Prior to the United Nations’ green summit in Rio de Janeiro Bjorn Lomborg said “Turn On the Lights — Please: Poverty Pollutes.” Bjorn is author of ‘The Skeptical Environmentalist‘ and directs the Copenhagen Consensus Centre
Bjorn believes at this summit concern for development ‘almost entirely slid off the negotiating table’… lip service being paid to poverty eradication as westerners focussd on ‘sustainability’.
Was the summit’s ‘sustainable’ branding deliberate as this is an easier ‘sell’ though global warming is real?
The trouble is that almost every aspect of modern civilization is powered by fossil fuels and where are the cheaper alternatives?
The abatement in CO2 emissions has been minuscule. Even the European Union, the treaty’s most enthusiastic supporter, has simply shifted much of its industrial production (and the resulting greenhouse-gas generation) to countries not covered by the Protocol, like China.
Bjorn maintains that green technological ‘solutions’ like solar panels and biofuels are not yet the answer while they are more expensive.
Germany, the world’s largest per capita consumer of solar energy, produces just 0.3 percent of its energy this way. And to achieve this No. 1 status, the country has paid $130 billion for $12 billion worth of energy. The net reduction in CO2 emissions will slow the pace of global warming just 23 hours by the end of the century.
Biofuel production consumes 40 percent of the US corn harvest and it supplies only 4 percent of the transport fuel used here. The expansion of biofuel crops is resulting in higher food prices and increased hunger.
Bjorn is adamant that we will get nowhere until we can make green energy less expensive than fossil fuels.
Approximately 900 million people are malnourished
Every year roughly 15 million deaths — a quarter of the world’s total — are caused by diseases that are easily and cheaply curable.
About 0.06 percent of all deaths in the developing world are the result of extreme weather.
1. Indoor air pollution is one of the biggest environmental killers – a problem unfamiliar to most people in rich countries. We take for granted switching on heat and light but 3 billion people in developing nations must use fuels like cardboard or dung to cook their food and try to warm their homes with an annual death toll of from breathing the smoke of these fires at least 1.4 million.
Outdoor air pollution is estimated to kill another 1 million people a year in the developing nations. Almost 7 percent of all deaths in the developing world come from air pollution…more than 100 times the toll from floods, droughts, heat waves, and storms.

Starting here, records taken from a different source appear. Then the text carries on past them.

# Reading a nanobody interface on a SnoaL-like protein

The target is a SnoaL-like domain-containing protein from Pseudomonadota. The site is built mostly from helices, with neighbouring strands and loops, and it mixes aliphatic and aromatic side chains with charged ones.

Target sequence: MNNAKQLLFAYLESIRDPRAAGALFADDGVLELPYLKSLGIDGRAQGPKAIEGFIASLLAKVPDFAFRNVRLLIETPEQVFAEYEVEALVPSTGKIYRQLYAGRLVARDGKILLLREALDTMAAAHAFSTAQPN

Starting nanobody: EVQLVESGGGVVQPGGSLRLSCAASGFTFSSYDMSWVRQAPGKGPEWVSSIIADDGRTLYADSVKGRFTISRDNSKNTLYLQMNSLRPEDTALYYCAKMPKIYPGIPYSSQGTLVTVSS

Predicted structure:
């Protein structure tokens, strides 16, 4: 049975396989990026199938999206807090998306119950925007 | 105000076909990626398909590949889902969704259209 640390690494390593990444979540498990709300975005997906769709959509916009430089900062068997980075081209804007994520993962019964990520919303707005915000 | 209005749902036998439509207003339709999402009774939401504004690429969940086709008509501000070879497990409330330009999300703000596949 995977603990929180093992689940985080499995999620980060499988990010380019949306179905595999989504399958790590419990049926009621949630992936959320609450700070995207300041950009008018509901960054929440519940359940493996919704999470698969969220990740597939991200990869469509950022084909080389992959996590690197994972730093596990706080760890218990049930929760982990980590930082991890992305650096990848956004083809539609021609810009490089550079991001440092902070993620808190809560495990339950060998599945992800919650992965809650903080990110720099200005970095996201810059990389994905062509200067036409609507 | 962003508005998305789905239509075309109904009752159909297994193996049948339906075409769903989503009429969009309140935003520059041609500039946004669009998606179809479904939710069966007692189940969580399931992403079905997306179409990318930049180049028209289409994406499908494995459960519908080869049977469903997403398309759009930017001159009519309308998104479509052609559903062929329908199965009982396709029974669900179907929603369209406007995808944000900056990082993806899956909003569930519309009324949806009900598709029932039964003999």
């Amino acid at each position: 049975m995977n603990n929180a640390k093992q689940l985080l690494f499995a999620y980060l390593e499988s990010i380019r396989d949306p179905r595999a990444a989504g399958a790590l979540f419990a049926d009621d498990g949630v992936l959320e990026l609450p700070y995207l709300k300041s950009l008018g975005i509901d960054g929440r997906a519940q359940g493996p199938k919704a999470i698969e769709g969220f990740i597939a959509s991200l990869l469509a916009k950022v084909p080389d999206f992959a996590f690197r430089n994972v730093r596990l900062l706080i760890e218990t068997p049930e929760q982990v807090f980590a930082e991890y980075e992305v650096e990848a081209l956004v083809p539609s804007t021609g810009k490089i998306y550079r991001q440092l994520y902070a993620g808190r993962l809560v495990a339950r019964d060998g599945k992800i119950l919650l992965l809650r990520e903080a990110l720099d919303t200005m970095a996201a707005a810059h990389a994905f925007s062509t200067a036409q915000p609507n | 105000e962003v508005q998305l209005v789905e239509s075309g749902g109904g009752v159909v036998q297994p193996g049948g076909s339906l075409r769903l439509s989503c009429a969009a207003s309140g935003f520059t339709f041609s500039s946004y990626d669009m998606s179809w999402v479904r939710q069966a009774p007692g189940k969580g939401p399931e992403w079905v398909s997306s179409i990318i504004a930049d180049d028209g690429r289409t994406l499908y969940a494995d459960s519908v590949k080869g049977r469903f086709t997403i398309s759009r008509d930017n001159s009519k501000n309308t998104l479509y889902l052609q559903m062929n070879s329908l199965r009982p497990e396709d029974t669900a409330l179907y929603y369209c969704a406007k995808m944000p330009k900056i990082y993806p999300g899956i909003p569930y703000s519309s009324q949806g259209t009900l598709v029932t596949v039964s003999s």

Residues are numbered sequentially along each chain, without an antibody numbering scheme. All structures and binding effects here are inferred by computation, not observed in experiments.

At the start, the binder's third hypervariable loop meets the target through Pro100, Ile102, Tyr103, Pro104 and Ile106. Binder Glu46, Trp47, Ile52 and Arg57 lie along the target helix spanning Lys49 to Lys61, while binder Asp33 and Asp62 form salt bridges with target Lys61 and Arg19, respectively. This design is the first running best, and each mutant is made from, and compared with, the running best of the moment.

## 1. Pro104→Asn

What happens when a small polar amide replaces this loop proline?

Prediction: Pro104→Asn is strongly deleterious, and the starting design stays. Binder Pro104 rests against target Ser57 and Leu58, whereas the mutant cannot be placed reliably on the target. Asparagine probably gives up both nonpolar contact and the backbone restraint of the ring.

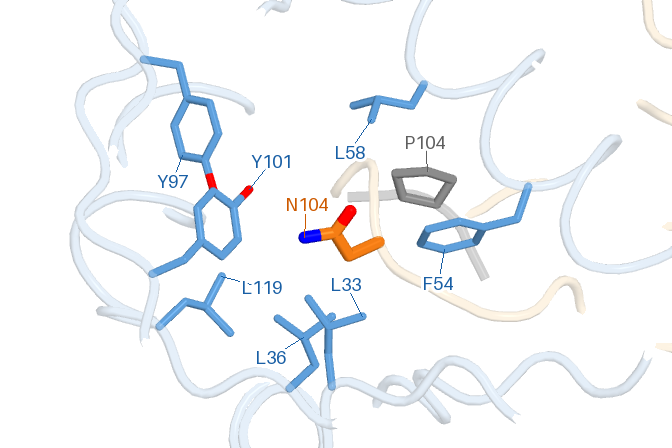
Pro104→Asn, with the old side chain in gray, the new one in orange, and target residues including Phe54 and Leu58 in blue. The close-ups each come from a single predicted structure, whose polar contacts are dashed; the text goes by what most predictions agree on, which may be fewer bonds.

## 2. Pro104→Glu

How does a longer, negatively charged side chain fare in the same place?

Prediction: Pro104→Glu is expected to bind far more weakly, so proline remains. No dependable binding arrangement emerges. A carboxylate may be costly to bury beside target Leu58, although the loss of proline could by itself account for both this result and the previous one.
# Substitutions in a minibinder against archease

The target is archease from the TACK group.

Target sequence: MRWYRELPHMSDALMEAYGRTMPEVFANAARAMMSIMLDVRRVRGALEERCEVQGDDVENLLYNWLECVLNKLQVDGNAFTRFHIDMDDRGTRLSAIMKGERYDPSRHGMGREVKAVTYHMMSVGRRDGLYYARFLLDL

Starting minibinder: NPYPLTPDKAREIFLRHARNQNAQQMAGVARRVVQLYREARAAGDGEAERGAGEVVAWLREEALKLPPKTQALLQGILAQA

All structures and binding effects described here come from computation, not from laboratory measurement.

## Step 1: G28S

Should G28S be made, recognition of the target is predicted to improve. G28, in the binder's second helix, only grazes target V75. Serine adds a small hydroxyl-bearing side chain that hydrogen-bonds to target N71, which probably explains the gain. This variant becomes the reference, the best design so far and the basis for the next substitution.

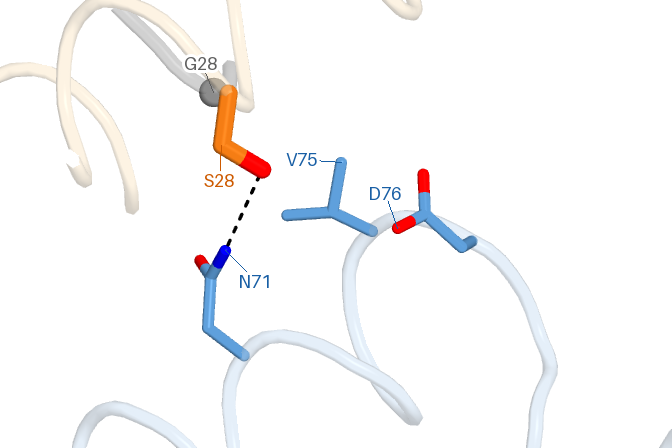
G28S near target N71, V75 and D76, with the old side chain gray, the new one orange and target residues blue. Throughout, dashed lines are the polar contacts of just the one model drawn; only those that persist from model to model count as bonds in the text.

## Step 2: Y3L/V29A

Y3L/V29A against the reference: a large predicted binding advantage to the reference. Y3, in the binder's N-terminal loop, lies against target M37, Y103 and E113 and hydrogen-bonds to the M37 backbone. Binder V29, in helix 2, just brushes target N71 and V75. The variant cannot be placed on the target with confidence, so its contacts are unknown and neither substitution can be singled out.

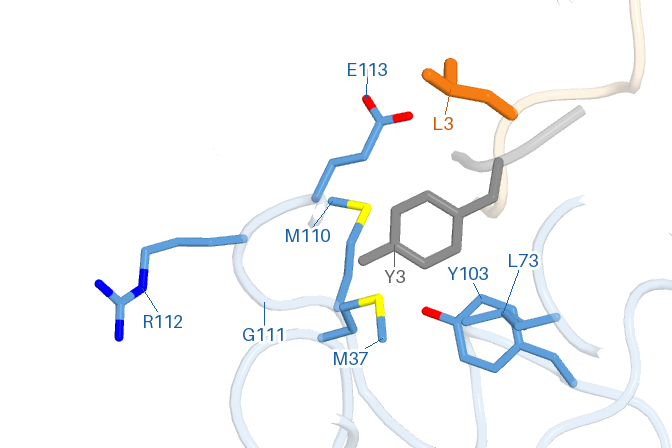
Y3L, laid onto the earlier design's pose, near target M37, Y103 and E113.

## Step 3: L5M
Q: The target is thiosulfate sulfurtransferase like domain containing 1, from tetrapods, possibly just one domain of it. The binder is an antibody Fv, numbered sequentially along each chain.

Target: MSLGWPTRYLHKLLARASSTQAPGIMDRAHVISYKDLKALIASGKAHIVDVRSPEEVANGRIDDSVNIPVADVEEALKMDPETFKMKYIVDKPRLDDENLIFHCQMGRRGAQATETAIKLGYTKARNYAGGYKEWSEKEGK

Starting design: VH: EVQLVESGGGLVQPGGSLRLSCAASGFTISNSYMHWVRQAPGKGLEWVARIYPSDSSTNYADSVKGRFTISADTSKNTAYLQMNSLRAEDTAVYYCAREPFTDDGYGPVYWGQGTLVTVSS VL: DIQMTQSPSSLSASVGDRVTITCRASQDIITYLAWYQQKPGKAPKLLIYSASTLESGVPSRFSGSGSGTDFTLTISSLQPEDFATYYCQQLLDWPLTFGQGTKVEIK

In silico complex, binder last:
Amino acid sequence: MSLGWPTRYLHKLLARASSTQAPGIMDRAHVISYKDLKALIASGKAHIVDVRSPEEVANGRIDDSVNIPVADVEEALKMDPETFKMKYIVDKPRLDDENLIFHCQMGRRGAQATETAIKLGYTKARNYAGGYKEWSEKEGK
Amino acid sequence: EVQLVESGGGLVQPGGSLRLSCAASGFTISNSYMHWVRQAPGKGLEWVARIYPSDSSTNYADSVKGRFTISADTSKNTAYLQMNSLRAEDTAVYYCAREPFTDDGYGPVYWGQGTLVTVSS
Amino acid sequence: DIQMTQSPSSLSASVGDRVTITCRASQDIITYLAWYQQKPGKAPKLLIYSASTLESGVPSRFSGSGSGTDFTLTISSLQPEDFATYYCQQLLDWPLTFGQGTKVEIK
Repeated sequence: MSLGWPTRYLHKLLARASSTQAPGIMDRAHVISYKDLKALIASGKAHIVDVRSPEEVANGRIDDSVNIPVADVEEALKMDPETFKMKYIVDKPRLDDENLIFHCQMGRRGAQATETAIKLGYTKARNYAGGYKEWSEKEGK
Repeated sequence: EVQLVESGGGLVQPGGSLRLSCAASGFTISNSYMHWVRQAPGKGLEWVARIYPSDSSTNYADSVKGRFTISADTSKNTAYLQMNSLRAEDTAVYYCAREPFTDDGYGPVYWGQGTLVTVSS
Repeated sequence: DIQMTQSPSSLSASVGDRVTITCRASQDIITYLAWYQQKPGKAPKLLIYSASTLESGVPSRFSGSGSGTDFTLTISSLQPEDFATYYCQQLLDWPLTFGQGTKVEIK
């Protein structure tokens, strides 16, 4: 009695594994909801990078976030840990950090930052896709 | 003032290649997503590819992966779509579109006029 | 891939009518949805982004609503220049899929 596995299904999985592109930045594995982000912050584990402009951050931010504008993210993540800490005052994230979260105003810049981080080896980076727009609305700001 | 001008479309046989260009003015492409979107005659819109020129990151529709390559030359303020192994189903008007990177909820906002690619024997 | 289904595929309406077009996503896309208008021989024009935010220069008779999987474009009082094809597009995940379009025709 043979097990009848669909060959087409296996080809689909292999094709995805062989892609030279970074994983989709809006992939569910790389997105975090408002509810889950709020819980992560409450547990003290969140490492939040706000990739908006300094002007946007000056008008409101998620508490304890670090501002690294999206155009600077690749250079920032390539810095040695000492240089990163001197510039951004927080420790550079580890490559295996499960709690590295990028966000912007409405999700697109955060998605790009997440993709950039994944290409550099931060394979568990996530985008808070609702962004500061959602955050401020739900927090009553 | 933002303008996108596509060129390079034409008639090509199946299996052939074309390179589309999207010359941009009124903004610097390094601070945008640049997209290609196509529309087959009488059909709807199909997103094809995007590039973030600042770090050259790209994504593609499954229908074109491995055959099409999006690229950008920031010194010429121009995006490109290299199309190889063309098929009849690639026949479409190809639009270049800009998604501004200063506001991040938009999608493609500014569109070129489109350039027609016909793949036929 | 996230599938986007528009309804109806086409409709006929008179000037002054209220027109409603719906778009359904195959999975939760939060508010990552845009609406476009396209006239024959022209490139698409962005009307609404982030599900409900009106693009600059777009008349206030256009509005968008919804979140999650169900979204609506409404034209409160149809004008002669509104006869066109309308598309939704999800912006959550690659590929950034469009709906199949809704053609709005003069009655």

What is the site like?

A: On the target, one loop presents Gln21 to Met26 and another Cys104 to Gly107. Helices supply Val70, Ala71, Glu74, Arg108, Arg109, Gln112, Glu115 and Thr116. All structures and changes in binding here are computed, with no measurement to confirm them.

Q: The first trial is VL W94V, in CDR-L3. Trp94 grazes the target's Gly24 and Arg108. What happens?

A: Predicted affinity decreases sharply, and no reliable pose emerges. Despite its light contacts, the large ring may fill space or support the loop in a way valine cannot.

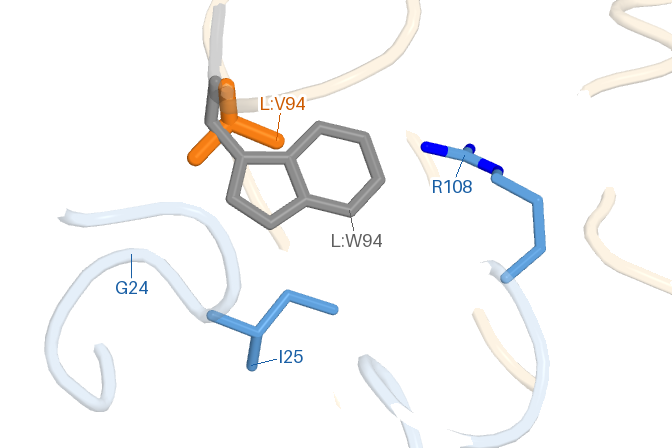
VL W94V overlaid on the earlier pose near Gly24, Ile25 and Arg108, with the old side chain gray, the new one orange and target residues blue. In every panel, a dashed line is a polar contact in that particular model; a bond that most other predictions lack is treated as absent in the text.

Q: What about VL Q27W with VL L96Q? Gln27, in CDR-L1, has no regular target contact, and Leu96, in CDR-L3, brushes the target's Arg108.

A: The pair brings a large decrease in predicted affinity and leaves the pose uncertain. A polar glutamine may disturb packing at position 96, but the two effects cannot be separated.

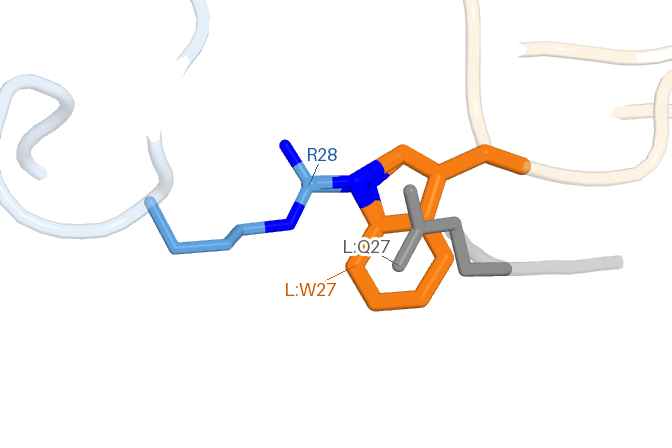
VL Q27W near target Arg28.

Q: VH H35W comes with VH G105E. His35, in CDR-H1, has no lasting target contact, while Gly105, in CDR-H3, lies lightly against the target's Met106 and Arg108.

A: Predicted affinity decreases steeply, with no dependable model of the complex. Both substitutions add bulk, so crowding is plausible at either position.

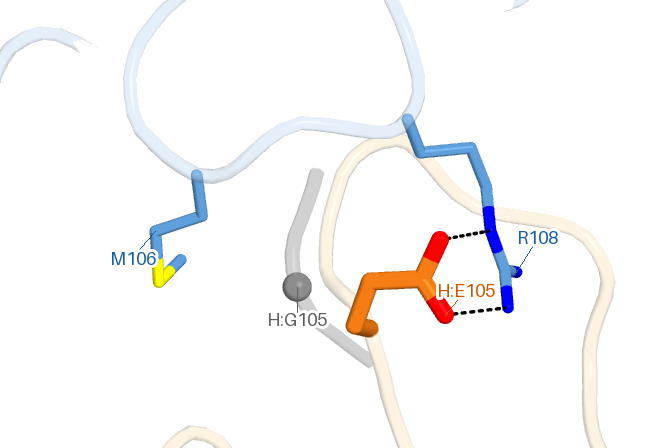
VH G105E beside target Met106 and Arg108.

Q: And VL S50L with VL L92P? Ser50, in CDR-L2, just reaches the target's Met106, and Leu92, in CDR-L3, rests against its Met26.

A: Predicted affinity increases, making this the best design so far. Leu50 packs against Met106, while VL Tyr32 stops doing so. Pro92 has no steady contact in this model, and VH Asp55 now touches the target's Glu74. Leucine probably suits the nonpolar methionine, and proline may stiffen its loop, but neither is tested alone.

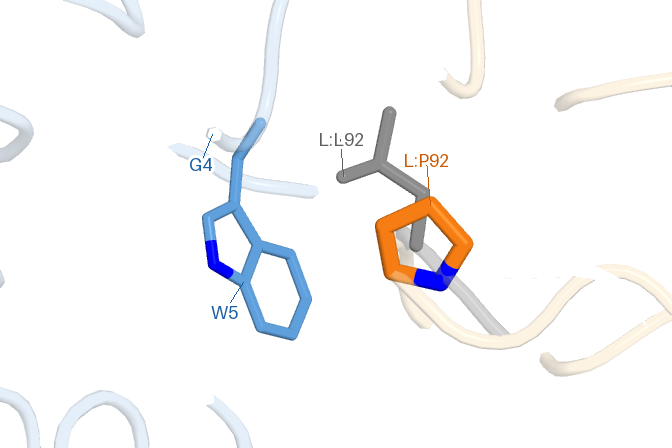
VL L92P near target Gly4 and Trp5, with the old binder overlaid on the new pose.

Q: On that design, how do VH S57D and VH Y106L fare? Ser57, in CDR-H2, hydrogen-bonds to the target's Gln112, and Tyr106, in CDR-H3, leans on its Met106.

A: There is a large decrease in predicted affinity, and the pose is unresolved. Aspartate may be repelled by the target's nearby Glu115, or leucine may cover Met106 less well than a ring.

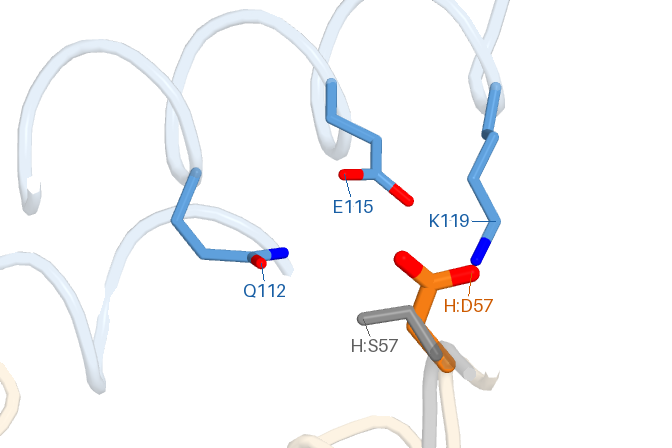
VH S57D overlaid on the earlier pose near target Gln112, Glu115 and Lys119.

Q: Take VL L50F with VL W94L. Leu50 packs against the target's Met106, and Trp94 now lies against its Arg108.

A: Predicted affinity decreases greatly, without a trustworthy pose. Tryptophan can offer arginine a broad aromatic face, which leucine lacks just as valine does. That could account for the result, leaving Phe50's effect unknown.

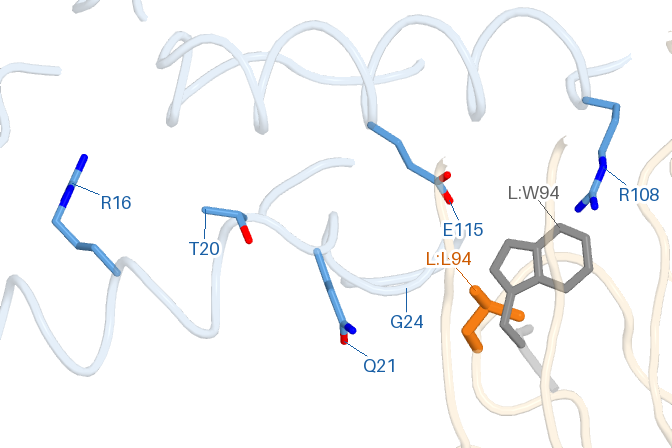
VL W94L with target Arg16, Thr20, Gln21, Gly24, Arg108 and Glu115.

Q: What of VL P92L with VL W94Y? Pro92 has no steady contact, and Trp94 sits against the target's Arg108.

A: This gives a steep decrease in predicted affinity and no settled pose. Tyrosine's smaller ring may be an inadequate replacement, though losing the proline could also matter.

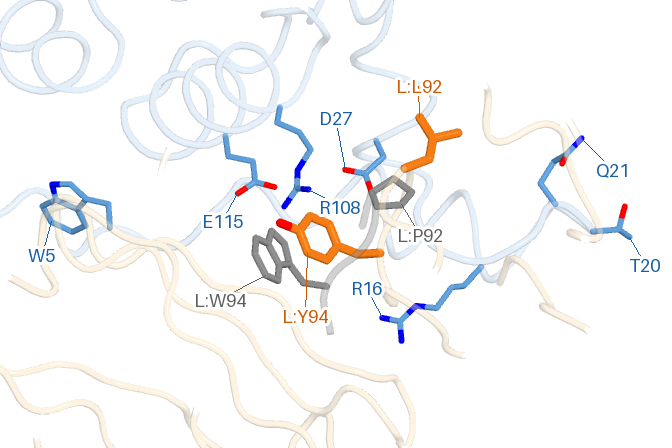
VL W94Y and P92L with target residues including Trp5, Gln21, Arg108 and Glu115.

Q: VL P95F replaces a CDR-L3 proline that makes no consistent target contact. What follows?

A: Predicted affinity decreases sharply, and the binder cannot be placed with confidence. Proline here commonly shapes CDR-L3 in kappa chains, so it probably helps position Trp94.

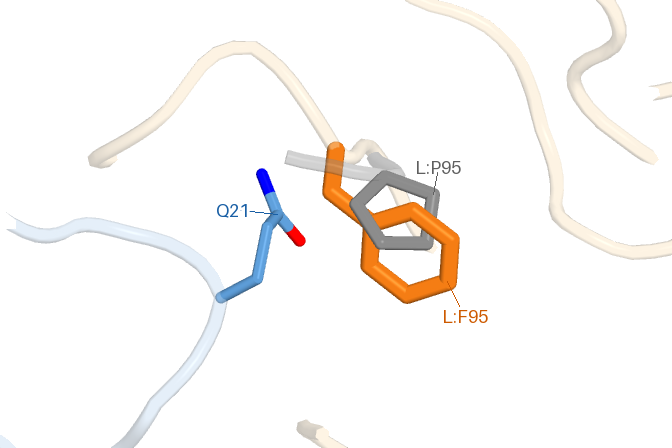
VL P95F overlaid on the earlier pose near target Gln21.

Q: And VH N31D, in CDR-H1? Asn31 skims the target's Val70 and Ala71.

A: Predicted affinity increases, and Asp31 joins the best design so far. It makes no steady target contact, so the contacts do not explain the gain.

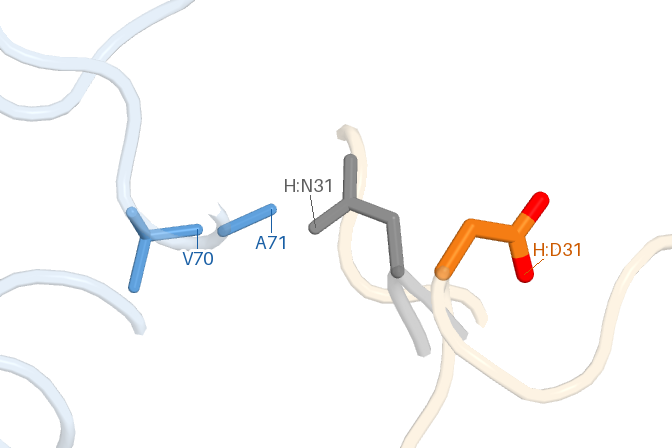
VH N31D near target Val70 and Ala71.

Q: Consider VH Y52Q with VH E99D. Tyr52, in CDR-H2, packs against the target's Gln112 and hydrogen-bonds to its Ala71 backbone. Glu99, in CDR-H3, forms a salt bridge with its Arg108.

2. The lack of clean drinking water, sanitation and hygiene leads to about 7 percent of all deaths in the developing world – almost 3 million deaths each year.
3. Poverty: More than 1 billion people subsist on less than $1.25 a day so worrying about environmental issues is a distant luxury.
“If your family is freezing, you will cut down the last tree for fuel; if they are starving, you will strip the land bare to feed them. And if you have no certainty about the future, you will provide for it in the only way possible: by having more children to care for you in your old age, regardless of how much they will add to humanity’s demands on the planet.
Recent history suggests that when living standards go up, people and societies reduce their pollution, stop cutting down forests, and stop dying from dirty air and bad water.In short, helping people to emerge from poverty is one of the best things we can do for the environment.”
In a report on ‘green jobs’ published last year by the International Labor Organization, the UN itself declared the world’s current economic model a failure:
“The model of growth and development pursued in the last decades has not delivered the inclusive growth and sustainable development aspired to by people around the world.”
The proportion of people living in absolute poverty has dropped massively, from 52 percent in 1981 to 22 percent today.
With the current economic model, the UN’s own climate panel is forecasting an extreme reduction of poverty worldwide over the coming century.
Per capita income in the developing world is projected to grow to more than 23 times the 2000 level by the year 2100. So how can the UN argue that such economic growth needs to be overturned and replaced with a
“complete transformation of technology on which human economic activity is based”?
“Economic studies show that a successful Doha Round of the World Trade Organization talks would do between 100 and 1,000 times more good for Third World countries than any realistic climate deal could ever achieve..
We need to ask for our Earth Summit back..
no more Kyoto Protocols..
no more forest-destroying, hunger-inducing biofuels..
much more focus on green R&D to tackle global warming..
mostly it means smart investments that focus on the problems that matter most right now.. responding to poverty in ways that accomplish more than just making donors feel good about themselves..
Genuine sustainability and a truly green economy can be achieved only if we ensure real growth and development, the kind that will lift many more people out of poverty—the kind that will ultimately enable them to make responsible environmental decisions for themselves. This means getting the Doha Round of trade talks back on track.”
Powerful and logical..
1 Comment
I agree with most of Bjorn’s answers. But to achieve lasting sustainability military spending, including weapon production and subversive conflict provoking destructive responses need to change. Military conflicts are enormously destructive of human life, infrastructures and the environment whilst consuming an enormous amount off resources. How can we change the direction of the military/industrial complex?